::: Extracted material

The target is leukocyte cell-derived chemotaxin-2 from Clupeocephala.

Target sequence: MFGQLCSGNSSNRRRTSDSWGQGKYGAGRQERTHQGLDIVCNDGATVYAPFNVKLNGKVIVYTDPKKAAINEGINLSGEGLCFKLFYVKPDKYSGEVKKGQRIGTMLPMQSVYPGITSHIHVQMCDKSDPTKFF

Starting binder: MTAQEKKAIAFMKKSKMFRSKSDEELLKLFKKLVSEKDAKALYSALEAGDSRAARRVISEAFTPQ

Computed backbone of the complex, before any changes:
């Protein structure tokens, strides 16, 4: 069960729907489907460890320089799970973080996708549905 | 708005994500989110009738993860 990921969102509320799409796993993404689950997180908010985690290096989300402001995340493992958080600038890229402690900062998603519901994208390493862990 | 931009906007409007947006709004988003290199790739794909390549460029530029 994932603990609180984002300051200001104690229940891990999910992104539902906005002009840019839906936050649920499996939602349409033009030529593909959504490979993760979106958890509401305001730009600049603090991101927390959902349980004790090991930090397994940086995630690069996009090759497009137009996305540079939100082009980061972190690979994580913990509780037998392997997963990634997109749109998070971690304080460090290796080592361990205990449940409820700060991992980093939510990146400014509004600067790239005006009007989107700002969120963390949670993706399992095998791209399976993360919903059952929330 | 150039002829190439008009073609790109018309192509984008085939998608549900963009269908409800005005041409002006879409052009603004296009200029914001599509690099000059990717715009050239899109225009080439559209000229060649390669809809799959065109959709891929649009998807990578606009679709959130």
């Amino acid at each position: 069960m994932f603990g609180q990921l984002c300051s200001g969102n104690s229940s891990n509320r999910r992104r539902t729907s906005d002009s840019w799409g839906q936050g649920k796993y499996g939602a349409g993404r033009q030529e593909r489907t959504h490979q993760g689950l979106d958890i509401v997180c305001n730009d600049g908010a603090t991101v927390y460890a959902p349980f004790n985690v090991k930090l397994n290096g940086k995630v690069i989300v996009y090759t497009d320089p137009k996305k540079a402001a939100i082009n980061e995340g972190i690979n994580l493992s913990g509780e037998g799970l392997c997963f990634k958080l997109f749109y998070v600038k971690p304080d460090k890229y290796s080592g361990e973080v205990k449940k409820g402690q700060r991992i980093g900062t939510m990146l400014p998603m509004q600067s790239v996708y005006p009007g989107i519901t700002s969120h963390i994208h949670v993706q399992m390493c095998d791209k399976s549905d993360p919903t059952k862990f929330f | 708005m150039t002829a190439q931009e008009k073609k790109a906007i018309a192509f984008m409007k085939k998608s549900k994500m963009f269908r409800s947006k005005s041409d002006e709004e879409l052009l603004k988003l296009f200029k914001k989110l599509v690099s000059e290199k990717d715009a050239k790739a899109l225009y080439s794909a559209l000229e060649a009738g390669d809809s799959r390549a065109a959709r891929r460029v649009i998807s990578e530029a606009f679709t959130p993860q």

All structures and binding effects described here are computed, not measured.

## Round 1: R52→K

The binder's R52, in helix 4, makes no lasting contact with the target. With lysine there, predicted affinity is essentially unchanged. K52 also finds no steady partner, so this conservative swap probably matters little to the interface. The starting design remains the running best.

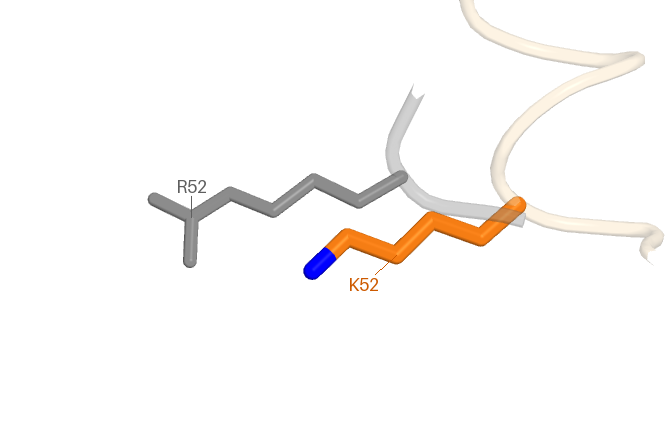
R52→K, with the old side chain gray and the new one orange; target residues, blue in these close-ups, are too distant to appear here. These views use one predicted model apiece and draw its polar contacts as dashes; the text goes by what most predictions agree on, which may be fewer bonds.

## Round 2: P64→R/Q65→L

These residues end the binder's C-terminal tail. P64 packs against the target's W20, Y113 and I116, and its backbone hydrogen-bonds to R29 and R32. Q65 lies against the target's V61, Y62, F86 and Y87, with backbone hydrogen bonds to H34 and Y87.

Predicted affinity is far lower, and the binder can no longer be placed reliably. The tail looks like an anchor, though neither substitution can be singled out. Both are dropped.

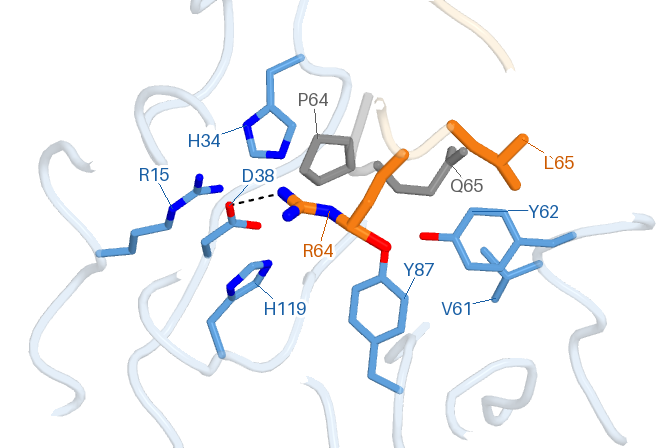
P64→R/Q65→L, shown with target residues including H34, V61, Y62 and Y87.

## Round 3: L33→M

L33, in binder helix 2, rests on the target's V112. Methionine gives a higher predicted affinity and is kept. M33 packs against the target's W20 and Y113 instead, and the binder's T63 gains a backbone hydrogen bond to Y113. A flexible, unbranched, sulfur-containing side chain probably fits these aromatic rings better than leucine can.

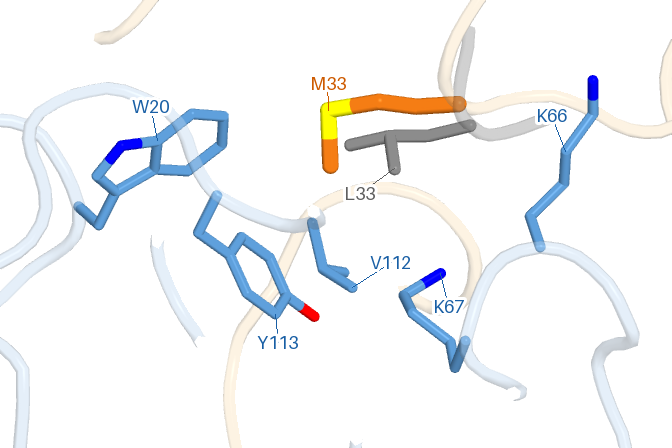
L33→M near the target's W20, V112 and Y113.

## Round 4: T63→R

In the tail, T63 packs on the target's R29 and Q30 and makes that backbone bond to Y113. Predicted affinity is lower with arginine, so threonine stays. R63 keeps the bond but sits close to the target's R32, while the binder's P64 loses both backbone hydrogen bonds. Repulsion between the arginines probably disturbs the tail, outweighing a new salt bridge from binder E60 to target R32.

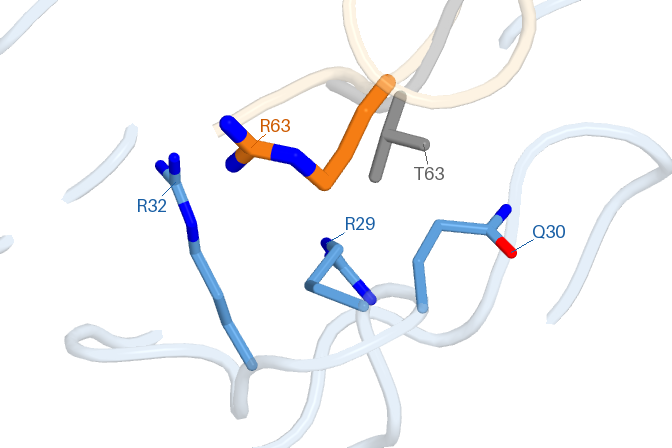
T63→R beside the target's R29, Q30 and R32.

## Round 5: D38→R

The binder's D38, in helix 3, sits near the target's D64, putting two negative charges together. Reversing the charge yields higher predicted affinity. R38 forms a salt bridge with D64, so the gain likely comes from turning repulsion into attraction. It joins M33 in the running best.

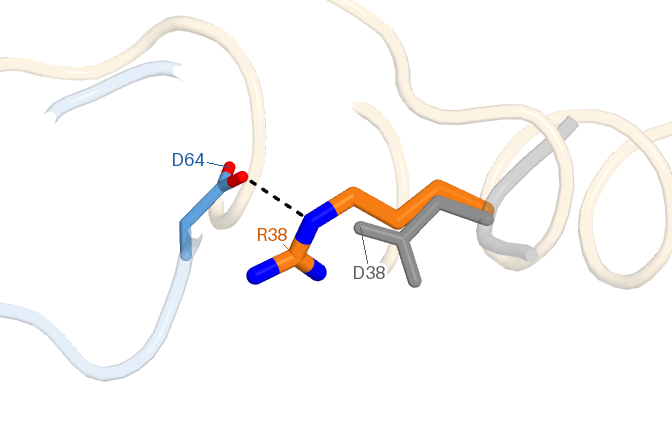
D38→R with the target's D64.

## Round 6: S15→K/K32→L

::::::

● Exercise directions
Go through the records and copy each line with "Round" in it.

● Solution
## Round 1: R52→K
## Round 2: P64→R/Q65→L
## Round 3: L33→M
## Round 4: T63→R
## Round 5: D38→R
## Round 6: S15→K/K32→L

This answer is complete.